In 40% of the cases, the affected breast must be completely removed. Although there are a number of very appropriate methods to reconstruct breasts, only about every 10th woman takes advantage to do so. Reasons given are, on the one hand, insufficient information by the attending physician and on the other hand, the reluctance of patients to undergo a further, physically and emotionally stressful operation.

As plastic, aesthetic and reconstructive surgeon, it is my job to be concerned about the possibility of breast reconstruction and to inform and give my patients courage in decision-making.

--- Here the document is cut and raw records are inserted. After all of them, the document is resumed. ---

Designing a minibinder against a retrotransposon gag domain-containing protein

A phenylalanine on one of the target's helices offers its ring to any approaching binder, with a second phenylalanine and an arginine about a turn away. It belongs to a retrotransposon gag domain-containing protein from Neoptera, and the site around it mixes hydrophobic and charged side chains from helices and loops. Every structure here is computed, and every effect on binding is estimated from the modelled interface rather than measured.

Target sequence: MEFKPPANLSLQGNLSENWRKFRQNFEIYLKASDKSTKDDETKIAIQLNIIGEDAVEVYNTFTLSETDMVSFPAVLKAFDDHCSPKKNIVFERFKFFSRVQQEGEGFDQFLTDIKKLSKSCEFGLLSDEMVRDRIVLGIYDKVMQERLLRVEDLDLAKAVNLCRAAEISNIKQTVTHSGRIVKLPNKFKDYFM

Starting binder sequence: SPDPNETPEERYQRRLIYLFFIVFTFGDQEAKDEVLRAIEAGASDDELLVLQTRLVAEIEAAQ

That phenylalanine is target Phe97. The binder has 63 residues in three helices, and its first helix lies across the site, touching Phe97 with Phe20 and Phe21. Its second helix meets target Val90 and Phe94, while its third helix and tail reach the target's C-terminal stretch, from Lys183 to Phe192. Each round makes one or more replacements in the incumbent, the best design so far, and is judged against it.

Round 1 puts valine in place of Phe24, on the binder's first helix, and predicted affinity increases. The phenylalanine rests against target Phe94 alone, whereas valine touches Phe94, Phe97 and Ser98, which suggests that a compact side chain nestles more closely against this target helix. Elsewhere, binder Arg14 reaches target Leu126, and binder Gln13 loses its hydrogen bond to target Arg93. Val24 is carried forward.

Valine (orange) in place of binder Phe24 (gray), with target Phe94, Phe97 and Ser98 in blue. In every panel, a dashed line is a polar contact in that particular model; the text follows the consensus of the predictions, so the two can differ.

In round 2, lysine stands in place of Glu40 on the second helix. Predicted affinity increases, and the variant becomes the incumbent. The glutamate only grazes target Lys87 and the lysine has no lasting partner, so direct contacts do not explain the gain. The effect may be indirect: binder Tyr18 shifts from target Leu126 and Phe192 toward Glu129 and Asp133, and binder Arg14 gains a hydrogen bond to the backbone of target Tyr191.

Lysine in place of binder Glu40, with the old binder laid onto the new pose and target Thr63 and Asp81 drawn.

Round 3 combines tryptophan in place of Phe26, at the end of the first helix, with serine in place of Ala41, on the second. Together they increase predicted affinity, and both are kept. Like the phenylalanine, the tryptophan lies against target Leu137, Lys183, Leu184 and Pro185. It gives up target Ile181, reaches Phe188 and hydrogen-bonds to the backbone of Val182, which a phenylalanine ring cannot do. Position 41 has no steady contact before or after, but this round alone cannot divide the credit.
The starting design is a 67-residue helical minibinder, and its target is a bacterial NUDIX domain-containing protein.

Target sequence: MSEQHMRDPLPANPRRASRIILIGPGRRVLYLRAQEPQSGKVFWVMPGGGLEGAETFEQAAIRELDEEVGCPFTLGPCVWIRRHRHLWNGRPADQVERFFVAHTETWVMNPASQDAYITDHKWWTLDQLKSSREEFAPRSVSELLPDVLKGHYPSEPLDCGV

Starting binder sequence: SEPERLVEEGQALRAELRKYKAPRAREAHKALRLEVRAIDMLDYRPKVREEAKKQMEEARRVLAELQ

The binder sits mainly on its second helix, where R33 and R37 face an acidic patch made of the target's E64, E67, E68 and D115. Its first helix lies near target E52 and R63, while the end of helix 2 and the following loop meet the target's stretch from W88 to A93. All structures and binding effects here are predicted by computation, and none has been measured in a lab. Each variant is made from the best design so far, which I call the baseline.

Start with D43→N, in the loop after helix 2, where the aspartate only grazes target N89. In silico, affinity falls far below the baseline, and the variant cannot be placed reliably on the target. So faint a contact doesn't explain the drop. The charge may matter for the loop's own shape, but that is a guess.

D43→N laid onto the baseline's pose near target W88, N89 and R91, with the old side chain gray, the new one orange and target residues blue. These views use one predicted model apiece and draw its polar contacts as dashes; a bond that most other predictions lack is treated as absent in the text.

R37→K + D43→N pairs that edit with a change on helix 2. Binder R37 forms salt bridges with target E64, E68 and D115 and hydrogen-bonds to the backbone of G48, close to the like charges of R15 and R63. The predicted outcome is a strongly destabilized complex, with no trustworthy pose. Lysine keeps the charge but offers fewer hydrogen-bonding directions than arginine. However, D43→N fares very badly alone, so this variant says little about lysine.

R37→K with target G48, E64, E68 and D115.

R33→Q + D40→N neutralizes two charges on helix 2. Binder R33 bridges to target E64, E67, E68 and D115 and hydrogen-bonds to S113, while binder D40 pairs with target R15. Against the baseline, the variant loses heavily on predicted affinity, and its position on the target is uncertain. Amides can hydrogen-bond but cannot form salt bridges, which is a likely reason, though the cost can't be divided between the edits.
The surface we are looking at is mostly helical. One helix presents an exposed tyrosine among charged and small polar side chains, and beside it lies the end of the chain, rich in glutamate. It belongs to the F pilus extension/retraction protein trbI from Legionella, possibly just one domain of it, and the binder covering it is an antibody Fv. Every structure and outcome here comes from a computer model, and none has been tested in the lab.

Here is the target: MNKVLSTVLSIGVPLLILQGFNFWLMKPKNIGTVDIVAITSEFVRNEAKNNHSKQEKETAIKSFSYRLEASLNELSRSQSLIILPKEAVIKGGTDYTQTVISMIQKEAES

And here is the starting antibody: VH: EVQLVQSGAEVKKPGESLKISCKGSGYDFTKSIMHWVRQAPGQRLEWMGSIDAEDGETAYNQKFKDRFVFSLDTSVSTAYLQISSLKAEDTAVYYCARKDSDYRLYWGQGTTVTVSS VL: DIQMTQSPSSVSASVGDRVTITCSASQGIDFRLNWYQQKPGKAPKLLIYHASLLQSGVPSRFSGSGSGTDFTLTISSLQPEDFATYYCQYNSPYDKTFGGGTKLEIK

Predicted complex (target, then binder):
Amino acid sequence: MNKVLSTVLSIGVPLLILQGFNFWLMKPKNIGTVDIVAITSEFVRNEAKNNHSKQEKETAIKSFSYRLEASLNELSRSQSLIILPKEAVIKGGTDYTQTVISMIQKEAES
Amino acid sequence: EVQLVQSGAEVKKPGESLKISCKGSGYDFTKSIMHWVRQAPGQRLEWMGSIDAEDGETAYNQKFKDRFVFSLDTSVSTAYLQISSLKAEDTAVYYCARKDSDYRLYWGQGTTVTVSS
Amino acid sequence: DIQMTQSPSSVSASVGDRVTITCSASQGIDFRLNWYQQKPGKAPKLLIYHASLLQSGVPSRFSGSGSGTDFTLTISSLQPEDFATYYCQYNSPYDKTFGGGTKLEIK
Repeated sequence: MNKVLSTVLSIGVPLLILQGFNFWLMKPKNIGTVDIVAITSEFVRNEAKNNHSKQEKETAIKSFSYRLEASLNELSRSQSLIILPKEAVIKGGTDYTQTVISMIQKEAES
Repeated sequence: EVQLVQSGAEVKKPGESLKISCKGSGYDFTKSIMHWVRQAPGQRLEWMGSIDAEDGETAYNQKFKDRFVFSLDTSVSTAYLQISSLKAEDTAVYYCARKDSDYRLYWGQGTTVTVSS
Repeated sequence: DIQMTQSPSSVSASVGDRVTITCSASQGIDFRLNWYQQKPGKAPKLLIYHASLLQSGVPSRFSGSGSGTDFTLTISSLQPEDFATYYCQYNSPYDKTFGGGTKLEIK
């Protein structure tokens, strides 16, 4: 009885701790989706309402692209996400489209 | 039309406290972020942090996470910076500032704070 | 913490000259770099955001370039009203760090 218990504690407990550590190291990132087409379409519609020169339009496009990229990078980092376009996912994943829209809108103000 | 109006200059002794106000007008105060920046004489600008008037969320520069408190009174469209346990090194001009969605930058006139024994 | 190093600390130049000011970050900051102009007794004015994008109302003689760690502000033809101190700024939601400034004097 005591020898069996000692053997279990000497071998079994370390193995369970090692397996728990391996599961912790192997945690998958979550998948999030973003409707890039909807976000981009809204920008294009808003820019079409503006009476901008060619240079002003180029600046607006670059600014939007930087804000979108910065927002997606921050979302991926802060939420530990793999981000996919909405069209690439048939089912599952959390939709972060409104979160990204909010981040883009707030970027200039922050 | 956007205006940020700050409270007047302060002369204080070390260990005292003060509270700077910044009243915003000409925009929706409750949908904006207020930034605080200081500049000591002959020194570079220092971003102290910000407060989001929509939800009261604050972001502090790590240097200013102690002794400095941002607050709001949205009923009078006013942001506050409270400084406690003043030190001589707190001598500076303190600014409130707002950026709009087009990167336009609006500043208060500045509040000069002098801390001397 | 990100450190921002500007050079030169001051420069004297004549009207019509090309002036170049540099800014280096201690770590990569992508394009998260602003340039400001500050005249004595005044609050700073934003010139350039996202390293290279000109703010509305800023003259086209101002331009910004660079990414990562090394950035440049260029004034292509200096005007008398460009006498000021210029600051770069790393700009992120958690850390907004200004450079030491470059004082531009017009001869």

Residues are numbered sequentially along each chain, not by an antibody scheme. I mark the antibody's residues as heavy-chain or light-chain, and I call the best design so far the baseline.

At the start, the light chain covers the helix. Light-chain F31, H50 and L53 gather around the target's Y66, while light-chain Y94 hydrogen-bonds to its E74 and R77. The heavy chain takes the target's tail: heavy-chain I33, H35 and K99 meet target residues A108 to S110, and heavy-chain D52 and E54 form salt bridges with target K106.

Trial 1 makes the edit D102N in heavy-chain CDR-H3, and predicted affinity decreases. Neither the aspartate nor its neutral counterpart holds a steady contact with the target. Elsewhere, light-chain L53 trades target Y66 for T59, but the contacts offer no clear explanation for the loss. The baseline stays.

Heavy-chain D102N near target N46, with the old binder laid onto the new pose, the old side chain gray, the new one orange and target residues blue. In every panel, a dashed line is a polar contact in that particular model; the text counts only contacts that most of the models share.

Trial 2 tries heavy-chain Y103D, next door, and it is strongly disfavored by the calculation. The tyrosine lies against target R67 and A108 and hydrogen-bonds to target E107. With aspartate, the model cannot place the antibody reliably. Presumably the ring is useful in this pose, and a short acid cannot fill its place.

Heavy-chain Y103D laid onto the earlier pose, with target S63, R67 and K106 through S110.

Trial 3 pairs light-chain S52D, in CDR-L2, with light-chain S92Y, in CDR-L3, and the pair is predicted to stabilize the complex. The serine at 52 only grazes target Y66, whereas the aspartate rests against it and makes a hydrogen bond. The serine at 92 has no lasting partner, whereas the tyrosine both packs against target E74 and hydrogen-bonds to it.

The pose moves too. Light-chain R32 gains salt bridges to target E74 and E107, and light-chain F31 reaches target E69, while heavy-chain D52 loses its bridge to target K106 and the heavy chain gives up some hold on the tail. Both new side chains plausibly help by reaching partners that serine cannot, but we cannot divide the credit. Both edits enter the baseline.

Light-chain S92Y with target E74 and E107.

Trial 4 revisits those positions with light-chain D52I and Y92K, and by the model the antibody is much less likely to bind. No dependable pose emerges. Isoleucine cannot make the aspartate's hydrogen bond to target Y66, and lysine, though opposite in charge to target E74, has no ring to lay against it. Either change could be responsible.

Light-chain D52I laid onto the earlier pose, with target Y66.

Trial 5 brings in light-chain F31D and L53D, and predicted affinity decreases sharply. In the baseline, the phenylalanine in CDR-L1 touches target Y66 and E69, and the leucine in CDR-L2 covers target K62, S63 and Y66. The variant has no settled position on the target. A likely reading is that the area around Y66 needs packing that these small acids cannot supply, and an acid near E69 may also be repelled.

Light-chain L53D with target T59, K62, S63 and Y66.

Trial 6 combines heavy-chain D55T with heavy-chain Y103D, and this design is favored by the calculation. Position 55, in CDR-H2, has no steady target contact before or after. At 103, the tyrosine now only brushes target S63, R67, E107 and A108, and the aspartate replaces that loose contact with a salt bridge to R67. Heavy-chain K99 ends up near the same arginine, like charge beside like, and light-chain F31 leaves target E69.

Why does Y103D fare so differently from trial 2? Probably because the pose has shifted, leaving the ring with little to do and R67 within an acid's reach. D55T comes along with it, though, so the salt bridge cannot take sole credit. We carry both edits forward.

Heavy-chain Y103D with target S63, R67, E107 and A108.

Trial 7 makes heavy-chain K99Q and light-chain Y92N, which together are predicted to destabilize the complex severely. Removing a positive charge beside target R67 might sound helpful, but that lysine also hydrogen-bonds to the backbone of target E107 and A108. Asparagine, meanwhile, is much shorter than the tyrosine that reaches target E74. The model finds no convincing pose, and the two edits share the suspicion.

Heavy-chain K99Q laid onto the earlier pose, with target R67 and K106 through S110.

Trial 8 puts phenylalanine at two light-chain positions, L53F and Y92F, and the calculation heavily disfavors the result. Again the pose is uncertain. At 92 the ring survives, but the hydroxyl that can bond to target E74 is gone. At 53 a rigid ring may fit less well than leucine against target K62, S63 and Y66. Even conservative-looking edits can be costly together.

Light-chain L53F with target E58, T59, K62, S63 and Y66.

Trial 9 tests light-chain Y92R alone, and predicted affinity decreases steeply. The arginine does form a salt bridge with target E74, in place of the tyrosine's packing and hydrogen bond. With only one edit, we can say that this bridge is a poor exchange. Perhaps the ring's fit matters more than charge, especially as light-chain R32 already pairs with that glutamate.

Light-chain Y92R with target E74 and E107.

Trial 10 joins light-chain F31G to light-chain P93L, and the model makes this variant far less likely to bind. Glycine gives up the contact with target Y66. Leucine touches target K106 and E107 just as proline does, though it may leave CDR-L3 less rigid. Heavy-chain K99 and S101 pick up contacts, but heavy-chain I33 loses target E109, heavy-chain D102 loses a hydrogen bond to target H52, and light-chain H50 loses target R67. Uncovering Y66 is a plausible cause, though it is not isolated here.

It is important to know that:

  • Restoration of the removed breast can very often be done simultaneously with cancer surgery. You do not have to wait 1-2 years for reconstruction.
  • Breast reconstruction can be done with the use of silicon-gel-filled breast implants or with autologous tissue (flaps or fat).
  • Restorations using body tissue, in the vast majority, look more natural and beautiful than reconstruction with implants and feel better.
  • The reconstruction operation, if it is done with own body tissue, is compatible with both chemotherapy and radiation therapy.
  • All health insurance covers the cost of both the procedure for the reconstruction, as well as all necessary follow-up operations (restoration of the nipple, shape approximation of the healthy breast, etc.).

The results of a successful breast reconstruction can readily be seen and bring massive relief in everyday life for those affected. Annoying prostheses in the bra or swimsuit are no longer necessary. In addition, breast reconstruction is often accompanied by an increase in self-esteem and is for those affected a great help in coping with life after the illness.